I know, this straw angel doesn't look creepy enough. Keep staring.
|Like peppers, it's the slow burn that gets you the most.|
Okay, I lied. Straw angel was a cakewalk compared to straw bunny from hell.
|$18: Too much or too little for this thing? Discuss.|
Go home, zebra. You are drunk. Very, very drunk.
|New discussion question: How does one get a zebra drunk?|
Derpy Cat is just so happy, he doesn't care about being turned into a decorative candelabra.
|Derpy Cat has poor survival skills.|
If you thought the unopened bottle of Coca Cola from the 80s was bad, how about some unopened Coca-Cola from the 60s?
|People, Coke is not the same as scotch! It does not get better with age.|
The blobfish's more attractive cousin.
|So to speak.|
Cars in Jars & Other Disappointing Children's Stories by Eunice Beaver
|Projected release date late 2013.|
Hang up Angry Devil Cat over your front door and I guarantee your neighbors will stop asking you to put up decorations for Christmas.

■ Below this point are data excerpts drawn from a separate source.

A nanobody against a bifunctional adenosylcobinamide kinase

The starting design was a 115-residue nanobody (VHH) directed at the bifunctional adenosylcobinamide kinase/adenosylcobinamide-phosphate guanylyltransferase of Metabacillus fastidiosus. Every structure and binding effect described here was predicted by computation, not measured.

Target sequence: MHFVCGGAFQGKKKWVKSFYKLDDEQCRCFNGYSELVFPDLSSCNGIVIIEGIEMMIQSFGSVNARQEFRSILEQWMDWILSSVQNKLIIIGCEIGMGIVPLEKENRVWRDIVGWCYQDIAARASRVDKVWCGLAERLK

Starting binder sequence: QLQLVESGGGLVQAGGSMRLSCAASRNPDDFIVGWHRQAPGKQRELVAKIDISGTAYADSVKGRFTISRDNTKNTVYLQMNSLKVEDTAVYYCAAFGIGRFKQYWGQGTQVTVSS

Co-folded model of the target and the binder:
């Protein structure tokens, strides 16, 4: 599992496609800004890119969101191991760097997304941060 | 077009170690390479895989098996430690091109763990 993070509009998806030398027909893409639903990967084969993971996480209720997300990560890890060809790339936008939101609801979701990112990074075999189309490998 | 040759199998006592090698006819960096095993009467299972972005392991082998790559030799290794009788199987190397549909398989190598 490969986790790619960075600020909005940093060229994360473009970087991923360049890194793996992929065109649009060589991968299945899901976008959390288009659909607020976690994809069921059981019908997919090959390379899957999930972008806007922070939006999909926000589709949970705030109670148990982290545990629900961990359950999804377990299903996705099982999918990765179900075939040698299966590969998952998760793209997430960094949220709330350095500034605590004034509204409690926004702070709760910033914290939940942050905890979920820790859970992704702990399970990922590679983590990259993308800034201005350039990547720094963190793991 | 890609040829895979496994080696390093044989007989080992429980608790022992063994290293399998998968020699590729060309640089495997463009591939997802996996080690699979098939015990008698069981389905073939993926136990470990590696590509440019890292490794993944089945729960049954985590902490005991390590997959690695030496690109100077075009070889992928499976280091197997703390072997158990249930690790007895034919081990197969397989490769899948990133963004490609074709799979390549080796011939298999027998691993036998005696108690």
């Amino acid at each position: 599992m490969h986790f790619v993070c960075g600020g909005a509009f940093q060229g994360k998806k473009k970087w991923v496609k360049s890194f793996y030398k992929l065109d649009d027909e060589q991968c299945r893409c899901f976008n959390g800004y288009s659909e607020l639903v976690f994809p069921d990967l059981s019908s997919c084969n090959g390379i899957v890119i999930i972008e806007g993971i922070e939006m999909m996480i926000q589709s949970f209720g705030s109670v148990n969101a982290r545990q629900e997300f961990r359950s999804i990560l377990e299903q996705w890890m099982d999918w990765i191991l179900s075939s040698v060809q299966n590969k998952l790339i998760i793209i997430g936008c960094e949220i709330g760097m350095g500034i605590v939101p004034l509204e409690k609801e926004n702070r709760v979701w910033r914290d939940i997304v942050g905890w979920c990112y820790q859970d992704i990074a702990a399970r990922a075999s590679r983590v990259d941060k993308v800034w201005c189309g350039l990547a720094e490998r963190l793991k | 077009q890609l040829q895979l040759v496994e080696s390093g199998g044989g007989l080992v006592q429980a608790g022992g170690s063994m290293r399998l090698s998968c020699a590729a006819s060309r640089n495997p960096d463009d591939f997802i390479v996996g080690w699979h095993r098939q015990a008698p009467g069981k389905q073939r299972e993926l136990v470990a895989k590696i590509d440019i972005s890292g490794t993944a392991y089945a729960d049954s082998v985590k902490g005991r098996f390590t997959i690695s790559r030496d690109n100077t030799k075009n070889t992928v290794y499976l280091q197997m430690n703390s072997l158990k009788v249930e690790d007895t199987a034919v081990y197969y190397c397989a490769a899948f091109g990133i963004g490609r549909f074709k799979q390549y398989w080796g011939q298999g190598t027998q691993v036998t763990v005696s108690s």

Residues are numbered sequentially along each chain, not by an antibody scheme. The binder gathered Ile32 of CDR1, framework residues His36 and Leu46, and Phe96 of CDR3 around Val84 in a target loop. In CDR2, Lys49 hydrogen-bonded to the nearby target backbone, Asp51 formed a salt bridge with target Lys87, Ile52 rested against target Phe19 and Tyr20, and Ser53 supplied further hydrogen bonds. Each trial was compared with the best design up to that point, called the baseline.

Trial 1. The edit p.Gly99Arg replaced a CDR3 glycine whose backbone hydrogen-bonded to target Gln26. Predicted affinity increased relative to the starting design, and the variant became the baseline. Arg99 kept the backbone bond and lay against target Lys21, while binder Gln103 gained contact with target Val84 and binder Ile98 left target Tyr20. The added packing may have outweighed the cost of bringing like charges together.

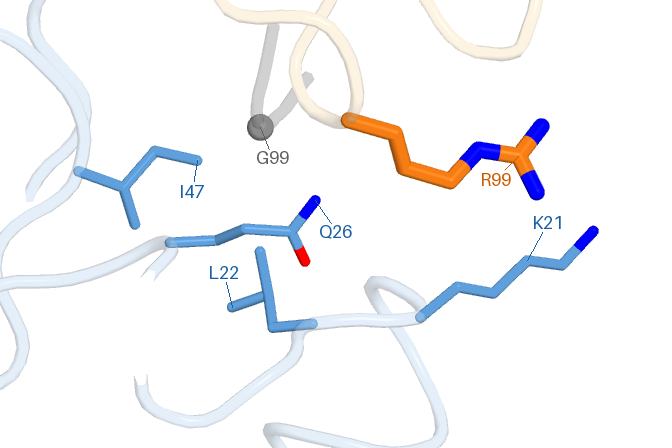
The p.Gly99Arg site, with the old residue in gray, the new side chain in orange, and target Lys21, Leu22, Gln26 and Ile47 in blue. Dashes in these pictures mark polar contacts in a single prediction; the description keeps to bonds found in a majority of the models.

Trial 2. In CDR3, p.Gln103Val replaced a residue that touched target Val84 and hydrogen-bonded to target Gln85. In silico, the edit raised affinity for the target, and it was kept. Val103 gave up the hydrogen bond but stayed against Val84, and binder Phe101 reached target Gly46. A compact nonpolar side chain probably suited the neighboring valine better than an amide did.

|Any day I can screw with the HOA is a good day.|
Wanted: Armless, legless torso dressed in pastel French 1700s attire. Must be stoned.
|It's for a school project.|
Well, this doesn't look so bad. Sure, her face is kind of creepy, but I've seen worse.
|Is there a reason she looks like a painted corpse?|
|I love planting violets inside the skulls of my victims.|
Okay, I promised you panther wrangling, didn't I? Well, here it is. Panther wrangling.
|"Oh crap, I caught an angry, flailing panther, now what do I do with it!?"|
If anyone knows the provenance of that picture, I would appreciate a heads up. I have questions that need answers.